■ **Work task**:
Nothing but the lines holding the string "pose" should appear in the answer. Copy them from the entries.
══ Data shown
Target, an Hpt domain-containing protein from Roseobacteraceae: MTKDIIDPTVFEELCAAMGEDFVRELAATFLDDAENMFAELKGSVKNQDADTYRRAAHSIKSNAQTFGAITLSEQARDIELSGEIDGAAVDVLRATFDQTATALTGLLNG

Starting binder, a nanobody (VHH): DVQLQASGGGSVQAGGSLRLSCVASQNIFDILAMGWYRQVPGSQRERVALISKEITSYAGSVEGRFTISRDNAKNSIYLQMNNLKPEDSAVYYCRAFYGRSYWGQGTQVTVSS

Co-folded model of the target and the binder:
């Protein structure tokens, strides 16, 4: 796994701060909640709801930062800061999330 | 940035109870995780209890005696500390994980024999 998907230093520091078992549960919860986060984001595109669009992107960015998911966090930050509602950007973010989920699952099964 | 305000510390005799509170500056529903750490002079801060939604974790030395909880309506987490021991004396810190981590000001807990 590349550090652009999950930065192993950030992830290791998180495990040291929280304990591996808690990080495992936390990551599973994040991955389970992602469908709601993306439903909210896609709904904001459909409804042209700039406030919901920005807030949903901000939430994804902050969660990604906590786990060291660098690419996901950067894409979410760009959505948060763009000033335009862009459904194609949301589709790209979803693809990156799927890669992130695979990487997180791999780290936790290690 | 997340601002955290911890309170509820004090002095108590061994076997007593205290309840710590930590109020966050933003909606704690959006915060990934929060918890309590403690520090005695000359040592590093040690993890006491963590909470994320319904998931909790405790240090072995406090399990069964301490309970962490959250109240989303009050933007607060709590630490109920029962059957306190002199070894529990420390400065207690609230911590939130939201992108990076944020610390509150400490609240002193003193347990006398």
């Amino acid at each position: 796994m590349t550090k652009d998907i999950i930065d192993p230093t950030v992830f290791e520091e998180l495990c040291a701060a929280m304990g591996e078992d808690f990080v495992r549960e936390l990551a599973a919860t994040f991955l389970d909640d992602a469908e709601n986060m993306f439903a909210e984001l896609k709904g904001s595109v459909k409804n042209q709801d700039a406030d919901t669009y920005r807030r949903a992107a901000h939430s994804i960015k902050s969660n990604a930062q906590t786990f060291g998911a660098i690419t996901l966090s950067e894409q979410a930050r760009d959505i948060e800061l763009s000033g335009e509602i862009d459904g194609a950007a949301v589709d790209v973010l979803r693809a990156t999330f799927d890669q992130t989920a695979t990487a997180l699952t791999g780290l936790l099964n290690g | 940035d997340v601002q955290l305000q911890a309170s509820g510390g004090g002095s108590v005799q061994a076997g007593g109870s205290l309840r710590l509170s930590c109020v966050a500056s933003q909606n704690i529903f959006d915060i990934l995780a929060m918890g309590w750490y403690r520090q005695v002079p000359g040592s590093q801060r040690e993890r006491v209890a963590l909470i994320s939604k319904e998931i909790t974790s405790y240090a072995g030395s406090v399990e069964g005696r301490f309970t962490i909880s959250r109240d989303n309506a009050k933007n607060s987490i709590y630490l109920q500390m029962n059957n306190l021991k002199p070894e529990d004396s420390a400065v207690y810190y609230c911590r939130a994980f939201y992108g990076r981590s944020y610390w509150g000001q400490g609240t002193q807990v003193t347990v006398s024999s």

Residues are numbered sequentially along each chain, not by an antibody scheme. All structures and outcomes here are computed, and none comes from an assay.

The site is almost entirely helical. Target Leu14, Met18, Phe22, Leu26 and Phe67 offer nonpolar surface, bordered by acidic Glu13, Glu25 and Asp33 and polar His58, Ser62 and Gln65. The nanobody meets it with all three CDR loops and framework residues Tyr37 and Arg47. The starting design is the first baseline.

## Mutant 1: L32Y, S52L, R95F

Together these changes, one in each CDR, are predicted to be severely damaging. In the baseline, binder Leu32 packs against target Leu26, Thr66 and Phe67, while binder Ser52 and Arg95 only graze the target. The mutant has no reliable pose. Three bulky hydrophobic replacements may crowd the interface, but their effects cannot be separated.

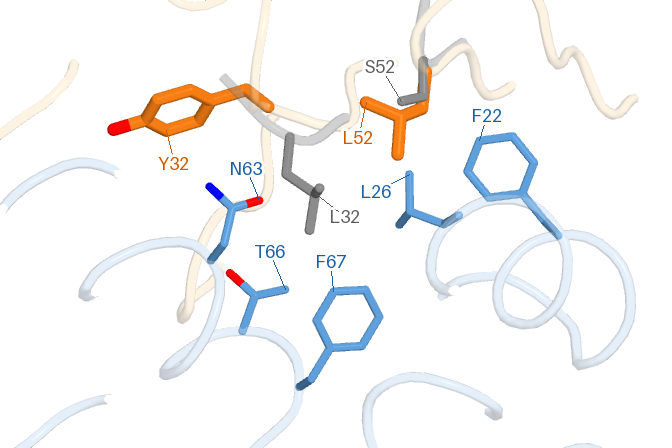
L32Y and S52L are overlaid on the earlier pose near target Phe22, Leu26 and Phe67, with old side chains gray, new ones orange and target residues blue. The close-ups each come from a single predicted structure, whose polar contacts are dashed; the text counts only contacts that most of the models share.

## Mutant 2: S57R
════
■ **Answer to the exercise**:
Together these changes, one in each CDR, are predicted to be severely damaging. In the baseline, binder Leu32 packs against target Leu26, Thr66 and Phe67, while binder Ser52 and Arg95 only graze the target. The mutant has no reliable pose. Three bulky hydrophobic replacements may crowd the interface, but their effects cannot be separated.
L32Y and S52L are overlaid on the earlier pose near target Phe22, Leu26 and Phe67, with old side chains gray, new ones orange and target residues blue. The close-ups each come from a single predicted structure, whose polar contacts are dashed; the text counts only contacts that most of the models share.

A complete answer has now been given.